Problem requirements> Print out all of the records exactly; no picture belongs in the result.

========================================

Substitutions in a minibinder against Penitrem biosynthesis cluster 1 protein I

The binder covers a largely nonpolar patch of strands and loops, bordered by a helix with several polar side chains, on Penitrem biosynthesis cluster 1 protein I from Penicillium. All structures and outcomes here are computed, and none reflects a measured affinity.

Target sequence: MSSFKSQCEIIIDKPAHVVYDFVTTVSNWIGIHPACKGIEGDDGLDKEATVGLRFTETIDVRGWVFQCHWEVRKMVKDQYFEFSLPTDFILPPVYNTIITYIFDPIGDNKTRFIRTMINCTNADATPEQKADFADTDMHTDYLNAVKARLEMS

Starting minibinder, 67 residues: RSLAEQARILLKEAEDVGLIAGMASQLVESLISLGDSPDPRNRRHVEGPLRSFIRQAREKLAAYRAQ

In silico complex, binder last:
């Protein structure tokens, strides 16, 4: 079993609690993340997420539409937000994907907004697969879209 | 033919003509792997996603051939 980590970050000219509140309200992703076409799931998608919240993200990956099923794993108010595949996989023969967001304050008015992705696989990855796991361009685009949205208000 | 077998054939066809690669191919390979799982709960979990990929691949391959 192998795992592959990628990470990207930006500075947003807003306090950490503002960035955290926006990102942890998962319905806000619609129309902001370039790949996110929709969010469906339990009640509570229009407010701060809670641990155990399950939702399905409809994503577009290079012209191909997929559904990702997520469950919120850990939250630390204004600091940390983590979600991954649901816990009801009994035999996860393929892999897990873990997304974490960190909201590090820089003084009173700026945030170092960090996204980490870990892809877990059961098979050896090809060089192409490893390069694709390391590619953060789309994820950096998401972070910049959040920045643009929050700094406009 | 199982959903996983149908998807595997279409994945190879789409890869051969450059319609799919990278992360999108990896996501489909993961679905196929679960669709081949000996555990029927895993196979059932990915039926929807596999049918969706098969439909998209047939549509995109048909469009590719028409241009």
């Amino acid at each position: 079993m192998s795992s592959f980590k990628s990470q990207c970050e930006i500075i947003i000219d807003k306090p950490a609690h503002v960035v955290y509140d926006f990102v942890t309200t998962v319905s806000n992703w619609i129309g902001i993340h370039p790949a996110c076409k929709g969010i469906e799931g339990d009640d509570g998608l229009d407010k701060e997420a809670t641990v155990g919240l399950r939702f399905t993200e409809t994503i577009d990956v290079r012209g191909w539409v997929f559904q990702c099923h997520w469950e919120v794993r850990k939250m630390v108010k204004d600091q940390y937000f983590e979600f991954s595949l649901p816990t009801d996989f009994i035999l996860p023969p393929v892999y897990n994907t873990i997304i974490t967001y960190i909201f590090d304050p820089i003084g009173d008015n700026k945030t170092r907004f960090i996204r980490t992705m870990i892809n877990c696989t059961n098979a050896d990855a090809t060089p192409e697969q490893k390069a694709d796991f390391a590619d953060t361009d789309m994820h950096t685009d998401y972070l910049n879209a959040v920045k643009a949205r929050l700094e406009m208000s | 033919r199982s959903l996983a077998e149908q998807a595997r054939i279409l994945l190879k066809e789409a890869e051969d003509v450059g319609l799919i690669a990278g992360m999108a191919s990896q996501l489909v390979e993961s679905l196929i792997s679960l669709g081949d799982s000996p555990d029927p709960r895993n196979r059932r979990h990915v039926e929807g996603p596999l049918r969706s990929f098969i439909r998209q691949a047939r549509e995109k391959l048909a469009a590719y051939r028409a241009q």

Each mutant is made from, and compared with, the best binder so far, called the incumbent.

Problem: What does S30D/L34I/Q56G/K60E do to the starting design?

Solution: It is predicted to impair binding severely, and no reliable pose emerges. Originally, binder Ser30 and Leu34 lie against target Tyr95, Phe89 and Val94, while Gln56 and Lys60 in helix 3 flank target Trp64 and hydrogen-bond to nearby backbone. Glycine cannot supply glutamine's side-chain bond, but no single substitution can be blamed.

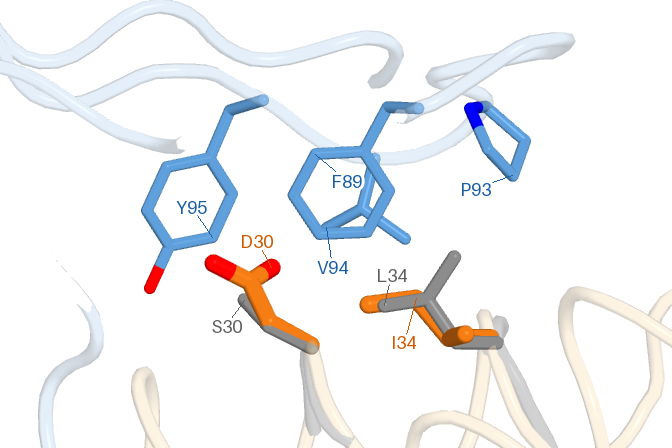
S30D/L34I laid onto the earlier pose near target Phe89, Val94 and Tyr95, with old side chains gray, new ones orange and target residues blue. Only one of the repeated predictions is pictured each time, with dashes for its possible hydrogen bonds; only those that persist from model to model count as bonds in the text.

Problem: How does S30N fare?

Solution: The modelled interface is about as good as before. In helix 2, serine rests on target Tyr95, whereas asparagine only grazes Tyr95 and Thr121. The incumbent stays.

========================================

Exercise result>
Substitutions in a minibinder against Penitrem biosynthesis cluster 1 protein I

The binder covers a largely nonpolar patch of strands and loops, bordered by a helix with several polar side chains, on Penitrem biosynthesis cluster 1 protein I from Penicillium. All structures and outcomes here are computed, and none reflects a measured affinity.

Target sequence: MSSFKSQCEIIIDKPAHVVYDFVTTVSNWIGIHPACKGIEGDDGLDKEATVGLRFTETIDVRGWVFQCHWEVRKMVKDQYFEFSLPTDFILPPVYNTIITYIFDPIGDNKTRFIRTMINCTNADATPEQKADFADTDMHTDYLNAVKARLEMS

Starting minibinder, 67 residues: RSLAEQARILLKEAEDVGLIAGMASQLVESLISLGDSPDPRNRRHVEGPLRSFIRQAREKLAAYRAQ

In silico complex, binder last:
């Protein structure tokens, strides 16, 4: 079993609690993340997420539409937000994907907004697969879209 | 033919003509792997996603051939 980590970050000219509140309200992703076409799931998608919240993200990956099923794993108010595949996989023969967001304050008015992705696989990855796991361009685009949205208000 | 077998054939066809690669191919390979799982709960979990990929691949391959 192998795992592959990628990470990207930006500075947003807003306090950490503002960035955290926006990102942890998962319905806000619609129309902001370039790949996110929709969010469906339990009640509570229009407010701060809670641990155990399950939702399905409809994503577009290079012209191909997929559904990702997520469950919120850990939250630390204004600091940390983590979600991954649901816990009801009994035999996860393929892999897990873990997304974490960190909201590090820089003084009173700026945030170092960090996204980490870990892809877990059961098979050896090809060089192409490893390069694709390391590619953060789309994820950096998401972070910049959040920045643009929050700094406009 | 199982959903996983149908998807595997279409994945190879789409890869051969450059319609799919990278992360999108990896996501489909993961679905196929679960669709081949000996555990029927895993196979059932990915039926929807596999049918969706098969439909998209047939549509995109048909469009590719028409241009």
């Amino acid at each position: 079993m192998s795992s592959f980590k990628s990470q990207c970050e930006i500075i947003i000219d807003k306090p950490a609690h503002v960035v955290y509140d926006f990102v942890t309200t998962v319905s806000n992703w619609i129309g902001i993340h370039p790949a996110c076409k929709g969010i469906e799931g339990d009640d509570g998608l229009d407010k701060e997420a809670t641990v155990g919240l399950r939702f399905t993200e409809t994503i577009d990956v290079r012209g191909w539409v997929f559904q990702c099923h997520w469950e919120v794993r850990k939250m630390v108010k204004d600091q940390y937000f983590e979600f991954s595949l649901p816990t009801d996989f009994i035999l996860p023969p393929v892999y897990n994907t873990i997304i974490t967001y960190i909201f590090d304050p820089i003084g009173d008015n700026k945030t170092r907004f960090i996204r980490t992705m870990i892809n877990c696989t059961n098979a050896d990855a090809t060089p192409e697969q490893k390069a694709d796991f390391a590619d953060t361009d789309m994820h950096t685009d998401y972070l910049n879209a959040v920045k643009a949205r929050l700094e406009m208000s | 033919r199982s959903l996983a077998e149908q998807a595997r054939i279409l994945l190879k066809e789409a890869e051969d003509v450059g319609l799919i690669a990278g992360m999108a191919s990896q996501l489909v390979e993961s679905l196929i792997s679960l669709g081949d799982s000996p555990d029927p709960r895993n196979r059932r979990h990915v039926e929807g996603p596999l049918r969706s990929f098969i439909r998209q691949a047939r549509e995109k391959l048909a469009a590719y051939r028409a241009q």

Each mutant is made from, and compared with, the best binder so far, called the incumbent.

Problem: What does S30D/L34I/Q56G/K60E do to the starting design?

Solution: It is predicted to impair binding severely, and no reliable pose emerges. Originally, binder Ser30 and Leu34 lie against target Tyr95, Phe89 and Val94, while Gln56 and Lys60 in helix 3 flank target Trp64 and hydrogen-bond to nearby backbone. Glycine cannot supply glutamine's side-chain bond, but no single substitution can be blamed.

S30D/L34I laid onto the earlier pose near target Phe89, Val94 and Tyr95, with old side chains gray, new ones orange and target residues blue. Only one of the repeated predictions is pictured each time, with dashes for its possible hydrogen bonds; only those that persist from model to model count as bonds in the text.

Problem: How does S30N fare?

Solution: The modelled interface is about as good as before. In helix 2, serine rests on target Tyr95, whereas asparagine only grazes Tyr95 and Thr121. The incumbent stays.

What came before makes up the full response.